TASK ITEM: Reproduce, word for word, the lines in the material below starting with the one that has "2. In CDR3, D" and going on through the one that has "D to P at position 100, overlaid". Leave out all pictures.

RECORDS FOR THIS EXERCISE:
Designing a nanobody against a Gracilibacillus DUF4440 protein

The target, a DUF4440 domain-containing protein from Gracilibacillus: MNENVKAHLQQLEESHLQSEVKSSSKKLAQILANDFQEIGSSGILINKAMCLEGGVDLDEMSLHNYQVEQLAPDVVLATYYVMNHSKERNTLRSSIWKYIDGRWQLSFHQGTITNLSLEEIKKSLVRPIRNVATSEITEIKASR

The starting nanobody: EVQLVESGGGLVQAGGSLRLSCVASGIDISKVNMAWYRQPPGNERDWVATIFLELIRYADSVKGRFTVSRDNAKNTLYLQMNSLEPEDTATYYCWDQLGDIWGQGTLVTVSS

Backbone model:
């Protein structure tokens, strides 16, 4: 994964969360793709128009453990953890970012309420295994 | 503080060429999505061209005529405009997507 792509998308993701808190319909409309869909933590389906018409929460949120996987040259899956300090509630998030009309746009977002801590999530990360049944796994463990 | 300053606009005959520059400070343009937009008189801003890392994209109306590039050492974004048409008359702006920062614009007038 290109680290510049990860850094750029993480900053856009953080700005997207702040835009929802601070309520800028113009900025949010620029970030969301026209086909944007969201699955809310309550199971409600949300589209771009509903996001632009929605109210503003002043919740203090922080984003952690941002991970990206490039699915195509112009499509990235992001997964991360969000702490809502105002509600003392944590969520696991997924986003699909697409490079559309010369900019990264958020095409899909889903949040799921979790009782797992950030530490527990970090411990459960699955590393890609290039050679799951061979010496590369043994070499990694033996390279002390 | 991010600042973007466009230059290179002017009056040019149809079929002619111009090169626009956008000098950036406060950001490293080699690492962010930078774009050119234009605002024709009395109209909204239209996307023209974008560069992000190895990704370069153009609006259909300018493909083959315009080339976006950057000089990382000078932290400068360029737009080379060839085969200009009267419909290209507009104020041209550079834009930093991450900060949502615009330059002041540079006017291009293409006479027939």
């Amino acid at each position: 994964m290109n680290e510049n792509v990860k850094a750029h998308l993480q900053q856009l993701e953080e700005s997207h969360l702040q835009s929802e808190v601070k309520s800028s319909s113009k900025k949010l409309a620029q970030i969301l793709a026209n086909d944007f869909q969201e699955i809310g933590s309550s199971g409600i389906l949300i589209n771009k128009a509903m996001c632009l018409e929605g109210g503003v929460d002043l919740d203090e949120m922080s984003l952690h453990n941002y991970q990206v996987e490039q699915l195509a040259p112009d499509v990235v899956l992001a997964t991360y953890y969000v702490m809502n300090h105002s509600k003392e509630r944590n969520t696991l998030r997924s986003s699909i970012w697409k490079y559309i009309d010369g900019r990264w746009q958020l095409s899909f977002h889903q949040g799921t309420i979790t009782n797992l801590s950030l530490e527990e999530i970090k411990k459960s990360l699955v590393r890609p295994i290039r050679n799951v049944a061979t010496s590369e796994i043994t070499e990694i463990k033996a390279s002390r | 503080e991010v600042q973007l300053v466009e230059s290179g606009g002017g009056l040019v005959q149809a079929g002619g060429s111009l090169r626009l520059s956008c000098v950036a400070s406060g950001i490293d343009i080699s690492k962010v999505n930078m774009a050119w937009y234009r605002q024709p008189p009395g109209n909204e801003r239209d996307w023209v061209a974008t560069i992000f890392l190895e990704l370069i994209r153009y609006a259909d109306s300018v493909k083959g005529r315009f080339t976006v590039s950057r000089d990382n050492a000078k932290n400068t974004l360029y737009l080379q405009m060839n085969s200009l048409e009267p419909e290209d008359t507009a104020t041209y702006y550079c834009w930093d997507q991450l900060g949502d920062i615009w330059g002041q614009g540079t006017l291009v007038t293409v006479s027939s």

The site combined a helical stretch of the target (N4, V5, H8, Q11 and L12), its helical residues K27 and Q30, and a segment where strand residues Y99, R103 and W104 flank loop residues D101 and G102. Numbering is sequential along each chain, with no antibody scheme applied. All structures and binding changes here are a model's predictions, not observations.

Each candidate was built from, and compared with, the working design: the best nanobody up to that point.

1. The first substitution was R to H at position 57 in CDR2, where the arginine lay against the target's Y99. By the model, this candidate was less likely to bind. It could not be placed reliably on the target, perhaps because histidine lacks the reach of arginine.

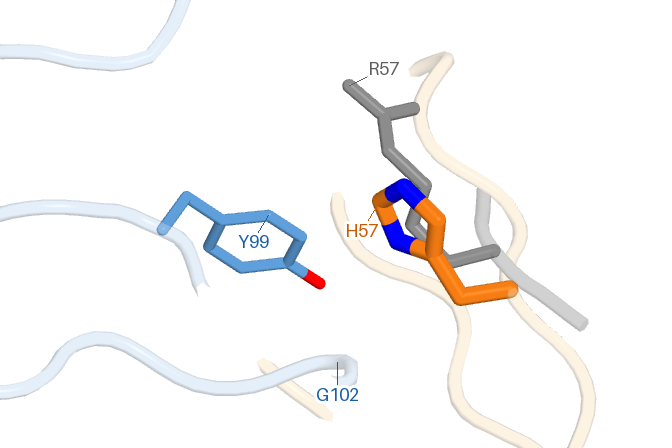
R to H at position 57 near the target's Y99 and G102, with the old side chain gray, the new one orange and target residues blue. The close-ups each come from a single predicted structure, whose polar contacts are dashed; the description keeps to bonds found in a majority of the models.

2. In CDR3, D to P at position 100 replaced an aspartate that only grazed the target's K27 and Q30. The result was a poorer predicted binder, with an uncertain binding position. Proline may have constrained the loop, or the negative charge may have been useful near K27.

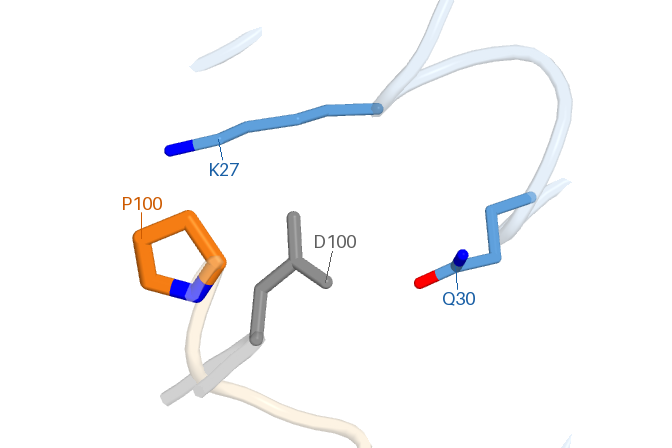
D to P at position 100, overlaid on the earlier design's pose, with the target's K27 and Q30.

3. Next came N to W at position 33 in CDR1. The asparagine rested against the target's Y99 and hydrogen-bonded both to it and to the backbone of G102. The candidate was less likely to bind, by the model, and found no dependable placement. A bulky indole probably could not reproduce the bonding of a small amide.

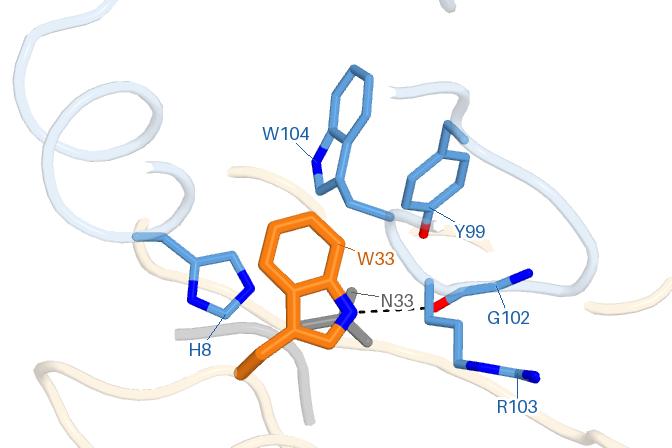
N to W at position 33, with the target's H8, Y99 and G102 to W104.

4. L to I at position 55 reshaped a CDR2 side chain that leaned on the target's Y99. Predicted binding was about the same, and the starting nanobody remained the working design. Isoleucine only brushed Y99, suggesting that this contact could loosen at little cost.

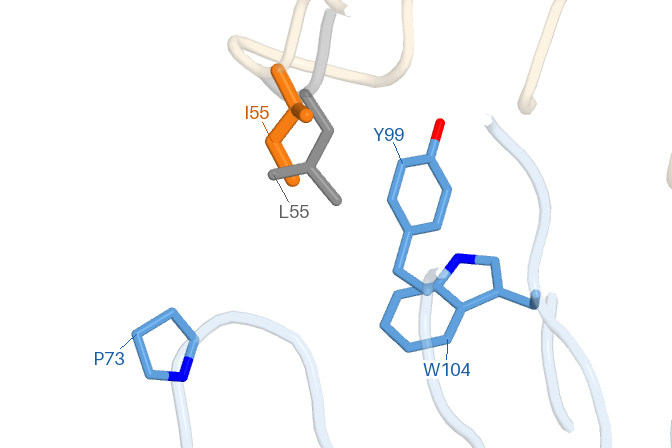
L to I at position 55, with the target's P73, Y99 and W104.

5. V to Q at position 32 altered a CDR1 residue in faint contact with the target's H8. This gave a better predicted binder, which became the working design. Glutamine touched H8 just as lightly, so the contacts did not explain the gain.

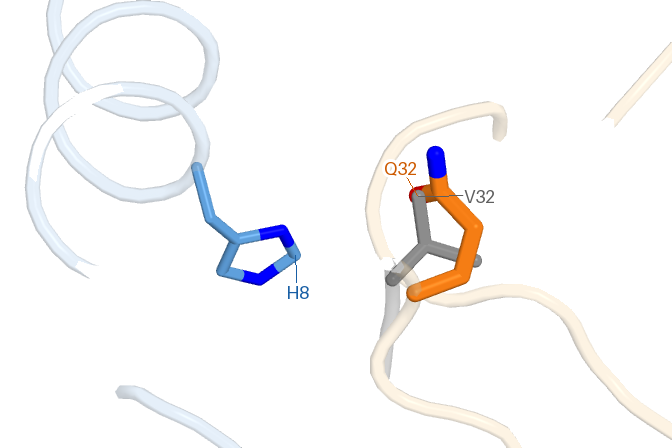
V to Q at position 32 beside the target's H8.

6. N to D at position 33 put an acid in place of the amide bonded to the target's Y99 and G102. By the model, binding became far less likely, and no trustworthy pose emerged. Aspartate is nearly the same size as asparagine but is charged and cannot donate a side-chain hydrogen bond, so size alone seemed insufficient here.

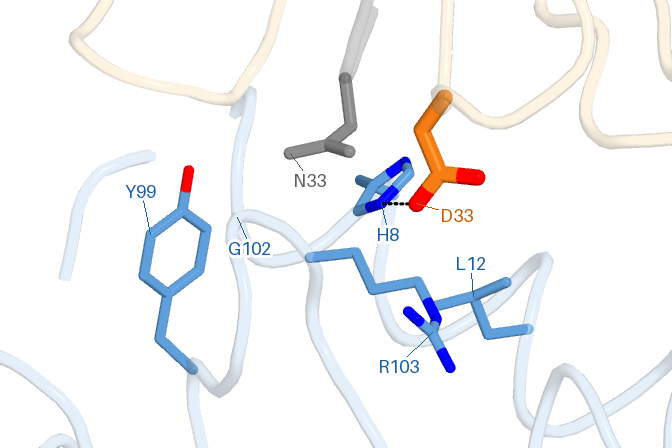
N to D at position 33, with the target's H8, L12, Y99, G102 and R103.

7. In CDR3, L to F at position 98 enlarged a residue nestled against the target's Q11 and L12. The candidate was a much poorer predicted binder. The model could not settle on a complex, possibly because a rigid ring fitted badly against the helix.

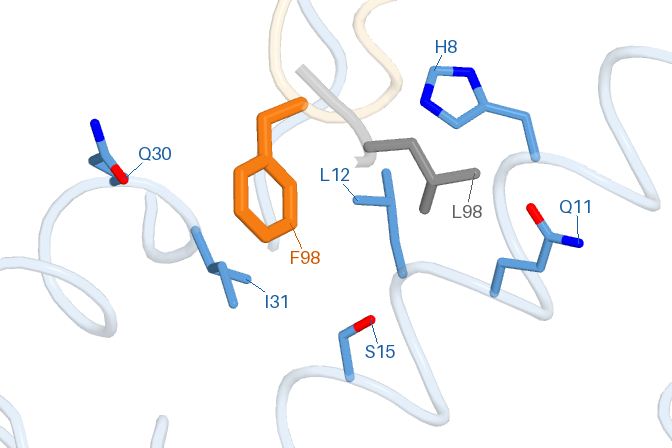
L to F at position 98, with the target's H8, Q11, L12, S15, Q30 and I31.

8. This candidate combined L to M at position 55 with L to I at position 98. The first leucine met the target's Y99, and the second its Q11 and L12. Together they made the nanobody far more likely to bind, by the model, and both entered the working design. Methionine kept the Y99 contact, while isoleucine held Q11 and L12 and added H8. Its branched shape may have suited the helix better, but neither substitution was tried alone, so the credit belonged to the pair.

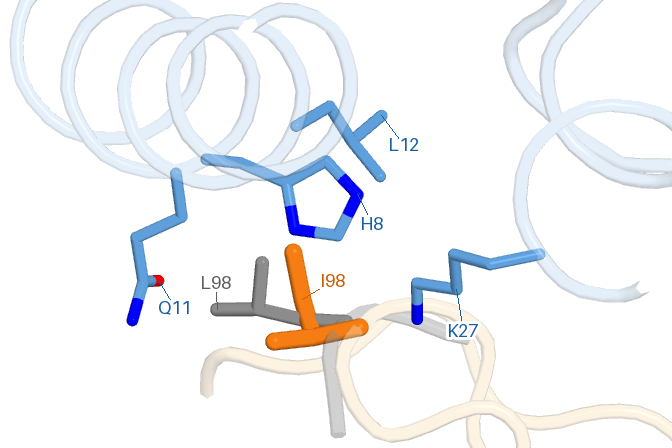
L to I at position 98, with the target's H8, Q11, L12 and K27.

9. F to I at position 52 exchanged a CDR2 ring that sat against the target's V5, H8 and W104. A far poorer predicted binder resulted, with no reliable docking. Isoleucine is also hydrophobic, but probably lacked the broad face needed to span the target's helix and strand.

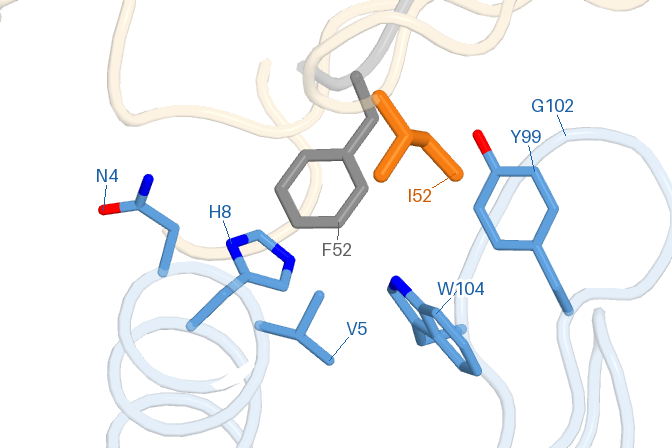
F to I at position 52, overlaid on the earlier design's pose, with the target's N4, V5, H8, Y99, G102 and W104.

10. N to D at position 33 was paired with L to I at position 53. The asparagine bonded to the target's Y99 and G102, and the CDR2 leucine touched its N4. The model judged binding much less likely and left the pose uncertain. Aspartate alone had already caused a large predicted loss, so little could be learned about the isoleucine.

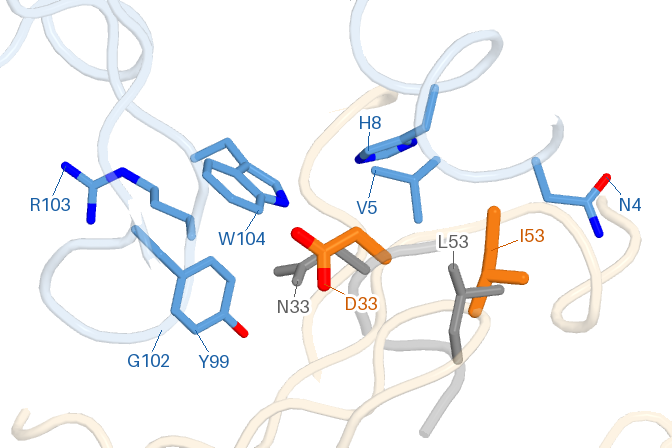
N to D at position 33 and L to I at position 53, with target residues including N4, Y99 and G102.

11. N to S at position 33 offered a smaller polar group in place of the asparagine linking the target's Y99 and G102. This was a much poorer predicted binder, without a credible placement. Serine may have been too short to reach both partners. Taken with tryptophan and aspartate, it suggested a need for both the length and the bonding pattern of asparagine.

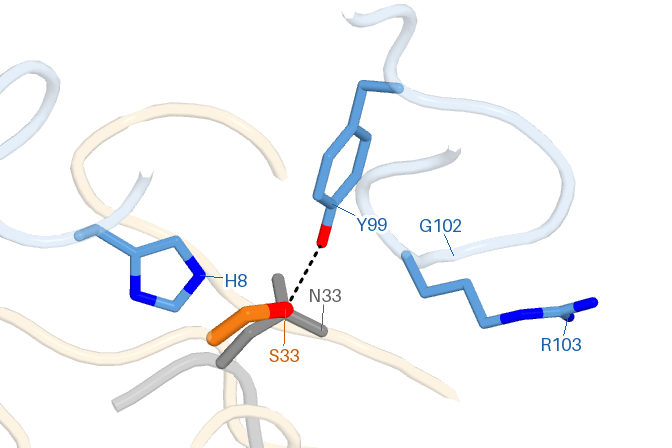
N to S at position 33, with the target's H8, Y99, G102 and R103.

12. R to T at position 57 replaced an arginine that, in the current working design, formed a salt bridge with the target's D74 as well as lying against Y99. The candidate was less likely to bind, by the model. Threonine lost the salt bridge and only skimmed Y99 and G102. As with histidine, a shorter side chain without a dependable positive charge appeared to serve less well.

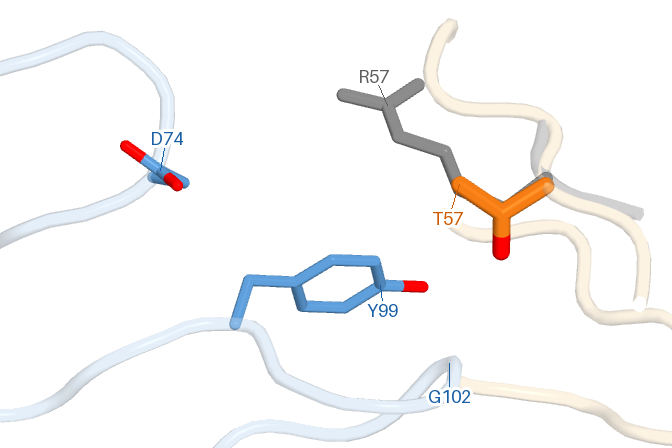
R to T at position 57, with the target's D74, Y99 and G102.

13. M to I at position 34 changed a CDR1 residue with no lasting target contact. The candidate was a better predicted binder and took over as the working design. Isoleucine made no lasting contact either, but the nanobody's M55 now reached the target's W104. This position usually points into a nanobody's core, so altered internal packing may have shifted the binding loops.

PROBLEM SOLUTION:
2. In CDR3, D to P at position 100 replaced an aspartate that only grazed the target's K27 and Q30. The result was a poorer predicted binder, with an uncertain binding position. Proline may have constrained the loop, or the negative charge may have been useful near K27.

D to P at position 100, overlaid on the earlier design's pose, with the target's K27 and Q30.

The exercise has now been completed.